Saat itu, seekor burung kolibri berwarna-warni mendarat di tepi slab dan berkicau indah. Burung itu dengan lembut mencium slab, paruhnya menyentuh kristal kecil yang muncul dari bola cahaya, dan seketika seluruh area menjadi sangat terang. Bayangan pohon di hutan tiba-tiba bersinar dengan cahaya warna-warni yang terlihat seperti mimpi, membungkus mereka berdua dan slab magis itu.

Jielin terkejut, “Apakah kita akan dipindahkan? Atau…?”

Belum selesai dia berbicara, tanah di bawah mereka tiba-tiba memperlihatkan sebuah lingkaran cahaya, perlahan menarik mereka dari tanah.

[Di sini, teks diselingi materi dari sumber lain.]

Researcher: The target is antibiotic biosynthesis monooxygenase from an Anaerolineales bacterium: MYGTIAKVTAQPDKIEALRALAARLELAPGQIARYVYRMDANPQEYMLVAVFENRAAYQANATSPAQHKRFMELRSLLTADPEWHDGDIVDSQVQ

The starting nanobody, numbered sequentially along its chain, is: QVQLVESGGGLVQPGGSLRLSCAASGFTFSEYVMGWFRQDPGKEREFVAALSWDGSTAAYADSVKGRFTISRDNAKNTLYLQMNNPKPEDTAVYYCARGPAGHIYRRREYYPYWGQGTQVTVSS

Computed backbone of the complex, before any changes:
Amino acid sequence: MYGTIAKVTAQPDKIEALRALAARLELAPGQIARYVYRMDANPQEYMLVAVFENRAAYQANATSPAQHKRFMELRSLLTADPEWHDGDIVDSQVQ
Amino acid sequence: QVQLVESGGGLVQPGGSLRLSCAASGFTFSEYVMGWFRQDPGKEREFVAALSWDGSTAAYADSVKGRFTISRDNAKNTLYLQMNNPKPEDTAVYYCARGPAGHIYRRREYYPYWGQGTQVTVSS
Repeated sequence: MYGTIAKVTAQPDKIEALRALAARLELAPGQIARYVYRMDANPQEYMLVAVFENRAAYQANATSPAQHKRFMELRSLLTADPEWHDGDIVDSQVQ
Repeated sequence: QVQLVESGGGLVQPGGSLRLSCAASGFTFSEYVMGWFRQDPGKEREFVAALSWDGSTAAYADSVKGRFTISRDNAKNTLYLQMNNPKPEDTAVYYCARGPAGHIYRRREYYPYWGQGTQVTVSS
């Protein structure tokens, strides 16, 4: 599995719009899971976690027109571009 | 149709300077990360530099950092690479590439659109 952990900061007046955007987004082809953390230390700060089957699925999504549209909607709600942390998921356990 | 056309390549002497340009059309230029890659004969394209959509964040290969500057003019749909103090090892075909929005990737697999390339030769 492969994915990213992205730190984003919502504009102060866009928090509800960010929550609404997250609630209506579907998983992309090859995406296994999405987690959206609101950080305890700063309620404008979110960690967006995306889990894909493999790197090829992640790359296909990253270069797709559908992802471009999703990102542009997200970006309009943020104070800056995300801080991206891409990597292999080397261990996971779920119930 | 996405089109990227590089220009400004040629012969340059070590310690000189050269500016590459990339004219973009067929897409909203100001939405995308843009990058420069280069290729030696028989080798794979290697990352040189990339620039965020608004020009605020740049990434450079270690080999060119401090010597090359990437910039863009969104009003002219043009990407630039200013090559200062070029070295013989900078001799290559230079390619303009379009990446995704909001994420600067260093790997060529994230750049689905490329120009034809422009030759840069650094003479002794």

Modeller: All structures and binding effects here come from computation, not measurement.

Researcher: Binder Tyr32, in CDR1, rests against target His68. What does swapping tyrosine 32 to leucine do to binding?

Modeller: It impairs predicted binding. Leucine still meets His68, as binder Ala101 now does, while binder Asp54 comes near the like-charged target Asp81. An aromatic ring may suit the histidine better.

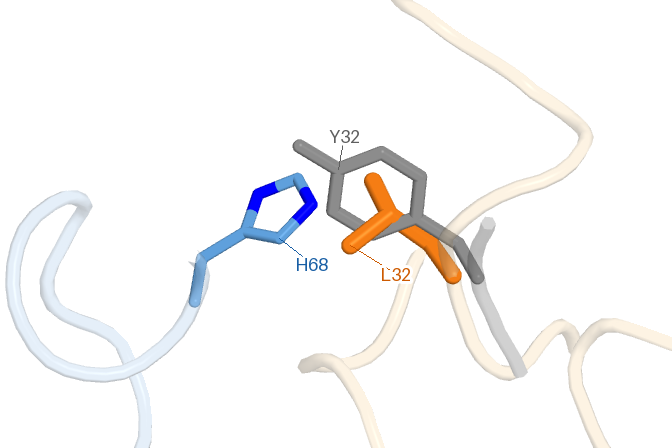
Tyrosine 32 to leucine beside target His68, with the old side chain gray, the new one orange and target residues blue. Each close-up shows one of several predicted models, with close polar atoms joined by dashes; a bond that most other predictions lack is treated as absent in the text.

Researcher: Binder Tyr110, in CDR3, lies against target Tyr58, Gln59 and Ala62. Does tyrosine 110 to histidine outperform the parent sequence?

Gaya lembut mengelilingi mereka tanpa rasa takut. Mereka merasa seolah melayang mengikuti aliran cahaya, menuju sebuah ruang yang seolah-olah terjalin dalam mimpi.

Di sini, mereka melihat diri mereka di masa depan. Jielin dan Kartu, berdampingan di masa depan Kerajaan Maya, menggandeng tangan untuk memimpin lebih banyak orang keluar dari jalan yang salah, melindungi misteri hutan serta semua persahabatan dan keberanian yang berharga. Bola cahaya perlahan-lahan menyatu menjadi satu sinar hangat, melelehkan keraguan dan ketakutan mereka.

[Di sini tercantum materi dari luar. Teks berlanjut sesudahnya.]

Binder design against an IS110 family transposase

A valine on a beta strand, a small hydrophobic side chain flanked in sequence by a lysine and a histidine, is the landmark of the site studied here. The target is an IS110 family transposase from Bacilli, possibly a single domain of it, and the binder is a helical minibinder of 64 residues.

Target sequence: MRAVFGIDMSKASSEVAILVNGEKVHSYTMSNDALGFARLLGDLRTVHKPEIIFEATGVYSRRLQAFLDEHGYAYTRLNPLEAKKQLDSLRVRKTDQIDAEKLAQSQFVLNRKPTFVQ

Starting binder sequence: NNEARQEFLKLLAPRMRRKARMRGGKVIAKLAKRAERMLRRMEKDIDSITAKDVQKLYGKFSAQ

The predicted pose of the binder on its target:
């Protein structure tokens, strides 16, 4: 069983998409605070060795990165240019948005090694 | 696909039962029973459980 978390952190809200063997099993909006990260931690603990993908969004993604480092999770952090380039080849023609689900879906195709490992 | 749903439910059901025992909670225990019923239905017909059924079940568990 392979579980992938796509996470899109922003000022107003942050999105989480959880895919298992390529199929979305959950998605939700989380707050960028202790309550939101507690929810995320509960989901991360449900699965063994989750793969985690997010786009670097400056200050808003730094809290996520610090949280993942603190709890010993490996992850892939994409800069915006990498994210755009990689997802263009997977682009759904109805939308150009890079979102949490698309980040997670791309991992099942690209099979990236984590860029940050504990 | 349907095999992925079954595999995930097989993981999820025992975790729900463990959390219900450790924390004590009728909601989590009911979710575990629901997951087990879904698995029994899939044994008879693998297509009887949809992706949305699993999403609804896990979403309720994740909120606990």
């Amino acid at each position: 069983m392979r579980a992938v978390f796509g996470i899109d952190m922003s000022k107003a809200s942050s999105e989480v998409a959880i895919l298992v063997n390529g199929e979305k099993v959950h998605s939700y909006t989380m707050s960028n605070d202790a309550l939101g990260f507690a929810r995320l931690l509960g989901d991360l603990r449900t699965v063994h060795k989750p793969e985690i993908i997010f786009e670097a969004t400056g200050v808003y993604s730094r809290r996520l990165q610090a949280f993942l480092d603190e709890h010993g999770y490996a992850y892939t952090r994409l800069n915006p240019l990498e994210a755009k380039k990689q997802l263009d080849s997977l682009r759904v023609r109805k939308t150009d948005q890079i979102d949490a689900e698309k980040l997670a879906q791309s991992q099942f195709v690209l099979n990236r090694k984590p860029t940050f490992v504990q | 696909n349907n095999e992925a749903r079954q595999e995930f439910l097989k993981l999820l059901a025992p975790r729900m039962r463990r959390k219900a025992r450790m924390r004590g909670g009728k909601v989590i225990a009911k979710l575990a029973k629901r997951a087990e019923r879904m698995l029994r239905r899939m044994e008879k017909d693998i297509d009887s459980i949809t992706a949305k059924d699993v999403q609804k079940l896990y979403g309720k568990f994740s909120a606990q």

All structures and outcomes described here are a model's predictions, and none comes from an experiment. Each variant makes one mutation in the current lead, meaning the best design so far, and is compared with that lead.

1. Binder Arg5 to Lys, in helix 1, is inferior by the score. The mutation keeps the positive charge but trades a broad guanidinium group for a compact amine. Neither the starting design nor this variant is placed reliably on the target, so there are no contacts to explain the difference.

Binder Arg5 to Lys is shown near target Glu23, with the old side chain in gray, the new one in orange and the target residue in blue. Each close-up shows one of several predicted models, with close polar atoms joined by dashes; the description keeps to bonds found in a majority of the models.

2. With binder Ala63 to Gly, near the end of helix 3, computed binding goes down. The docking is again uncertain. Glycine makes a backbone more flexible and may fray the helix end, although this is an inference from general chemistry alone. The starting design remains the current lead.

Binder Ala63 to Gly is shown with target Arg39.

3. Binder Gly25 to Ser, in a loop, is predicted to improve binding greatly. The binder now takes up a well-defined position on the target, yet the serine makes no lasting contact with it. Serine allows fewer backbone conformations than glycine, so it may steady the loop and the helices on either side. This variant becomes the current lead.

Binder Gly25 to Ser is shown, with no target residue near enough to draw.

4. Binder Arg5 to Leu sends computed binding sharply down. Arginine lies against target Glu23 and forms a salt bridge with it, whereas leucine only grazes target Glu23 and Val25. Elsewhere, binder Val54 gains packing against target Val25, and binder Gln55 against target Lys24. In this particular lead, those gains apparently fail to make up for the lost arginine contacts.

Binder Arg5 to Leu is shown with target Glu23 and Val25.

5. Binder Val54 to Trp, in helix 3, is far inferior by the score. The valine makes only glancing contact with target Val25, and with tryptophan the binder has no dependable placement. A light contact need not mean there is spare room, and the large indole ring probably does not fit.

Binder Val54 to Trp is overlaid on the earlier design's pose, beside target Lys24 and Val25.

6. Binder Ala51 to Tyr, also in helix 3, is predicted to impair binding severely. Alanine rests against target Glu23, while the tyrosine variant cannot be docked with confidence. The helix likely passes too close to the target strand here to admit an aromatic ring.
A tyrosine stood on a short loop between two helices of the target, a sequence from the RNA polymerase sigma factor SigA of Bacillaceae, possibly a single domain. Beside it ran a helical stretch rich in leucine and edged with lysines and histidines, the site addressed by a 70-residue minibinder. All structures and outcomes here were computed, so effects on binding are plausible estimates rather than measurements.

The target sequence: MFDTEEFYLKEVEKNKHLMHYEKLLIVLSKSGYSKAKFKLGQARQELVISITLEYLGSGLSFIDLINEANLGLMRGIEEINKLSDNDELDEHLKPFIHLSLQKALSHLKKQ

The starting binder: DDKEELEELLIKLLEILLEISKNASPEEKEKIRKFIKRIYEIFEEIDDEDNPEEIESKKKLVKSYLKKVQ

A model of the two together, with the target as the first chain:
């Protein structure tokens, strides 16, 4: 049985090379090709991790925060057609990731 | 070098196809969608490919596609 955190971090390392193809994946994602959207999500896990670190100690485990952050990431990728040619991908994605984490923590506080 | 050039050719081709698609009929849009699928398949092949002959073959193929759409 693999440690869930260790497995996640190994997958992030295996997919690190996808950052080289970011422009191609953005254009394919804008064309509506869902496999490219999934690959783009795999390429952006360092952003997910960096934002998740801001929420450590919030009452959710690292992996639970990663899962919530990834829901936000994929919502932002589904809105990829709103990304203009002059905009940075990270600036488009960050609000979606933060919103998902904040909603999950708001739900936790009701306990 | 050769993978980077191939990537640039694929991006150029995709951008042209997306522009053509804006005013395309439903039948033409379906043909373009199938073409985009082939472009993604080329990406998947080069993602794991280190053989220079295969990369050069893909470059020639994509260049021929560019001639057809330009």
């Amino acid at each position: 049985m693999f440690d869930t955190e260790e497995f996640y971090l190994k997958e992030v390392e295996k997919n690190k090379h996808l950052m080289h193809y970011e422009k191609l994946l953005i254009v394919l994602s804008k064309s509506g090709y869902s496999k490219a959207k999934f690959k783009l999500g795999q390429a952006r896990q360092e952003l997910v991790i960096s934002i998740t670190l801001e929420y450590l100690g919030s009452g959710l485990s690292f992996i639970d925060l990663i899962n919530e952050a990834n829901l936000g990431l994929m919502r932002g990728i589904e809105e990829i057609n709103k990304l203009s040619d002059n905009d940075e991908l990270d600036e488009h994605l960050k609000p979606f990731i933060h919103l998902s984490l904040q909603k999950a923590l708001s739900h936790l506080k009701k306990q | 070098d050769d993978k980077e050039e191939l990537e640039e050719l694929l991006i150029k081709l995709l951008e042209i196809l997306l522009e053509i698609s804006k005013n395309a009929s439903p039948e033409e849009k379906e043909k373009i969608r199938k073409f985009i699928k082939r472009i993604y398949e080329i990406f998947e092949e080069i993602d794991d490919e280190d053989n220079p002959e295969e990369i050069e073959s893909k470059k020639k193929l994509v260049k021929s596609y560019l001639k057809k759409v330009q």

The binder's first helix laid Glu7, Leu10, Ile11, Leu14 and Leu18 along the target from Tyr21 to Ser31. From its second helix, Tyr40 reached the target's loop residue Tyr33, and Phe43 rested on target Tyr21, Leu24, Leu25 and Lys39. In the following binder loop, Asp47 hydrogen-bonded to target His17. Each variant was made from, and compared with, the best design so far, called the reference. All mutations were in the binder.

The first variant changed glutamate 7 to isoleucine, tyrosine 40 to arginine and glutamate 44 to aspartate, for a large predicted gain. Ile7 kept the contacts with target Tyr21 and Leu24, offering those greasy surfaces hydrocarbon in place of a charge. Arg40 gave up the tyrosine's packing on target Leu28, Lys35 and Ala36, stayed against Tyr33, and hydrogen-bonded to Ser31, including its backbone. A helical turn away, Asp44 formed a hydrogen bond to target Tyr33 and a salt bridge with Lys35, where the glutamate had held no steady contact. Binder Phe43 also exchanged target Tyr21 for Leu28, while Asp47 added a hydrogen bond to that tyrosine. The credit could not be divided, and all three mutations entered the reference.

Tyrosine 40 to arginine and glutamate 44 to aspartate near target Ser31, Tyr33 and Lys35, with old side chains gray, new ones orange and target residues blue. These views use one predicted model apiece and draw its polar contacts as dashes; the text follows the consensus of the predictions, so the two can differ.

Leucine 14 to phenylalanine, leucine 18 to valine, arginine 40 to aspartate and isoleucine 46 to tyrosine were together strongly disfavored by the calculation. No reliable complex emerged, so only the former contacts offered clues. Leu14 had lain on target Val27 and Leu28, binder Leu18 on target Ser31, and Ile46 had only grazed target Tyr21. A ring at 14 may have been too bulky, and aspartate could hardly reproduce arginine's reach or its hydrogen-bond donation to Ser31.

Ketika mereka kembali sadar, mereka mendapati diri mereka masih berdiri di area gelap itu. Teks di slab telah kembali tenang, hanya menyisakan sebuah garis dalam yang merupakan suhu dari ujung jari mereka saat menyentuh slab. Burung kolibri itu telah terbang pergi, hanya suara angin yang berlalu, mengantar suara lembut dari daun.

Kartu berkata pelan, “Mungkin, sekarang yang perlu kita lakukan adalah membawa mukjizat yang kita rasakan kembali kepada orang-orang kita, supaya semua orang ingat akan kekuatan ini.”

“Benar.” Jielin tersenyum lega, wajahnya menerangi sinar emas yang tersisa. “Kita tidak hanya memecahkan teka-teki, tetapi juga memulai sebuah era baru. Selama kamu ada di sisiku, aku tidak takut menghadapi masa depan yang sulit.”

Perjalanan di hutan misterius ini mengobarkan api harapan yang takkan padam di hati mereka. Matahari perlahan terbenam, menyebarkan warna-warni di seluruh langit di bawah kaki mereka. Jielin perlahan-lahan menggenggam tangan Kartu, dan mereka berjalan kembali di sepanjang jalan setapak. Di telinga mereka terdengar angin sepoi-sepoi, suara serangga, dan tawa lembut satu sama lain. Setiap langkah adalah jejak persahabatan yang kokoh dan berharga.

Dan slab magis kuno itu, saat malam tiba, bersinar lembut dengan cahaya samar. Ia menjaga bumi ini dengan tenang, terus menunggu pemuda dan pemudi yang percaya akan mukjizat dan penuh persahabatan untuk datang, melanjutkan legenda Maya yang menjadi milik mereka.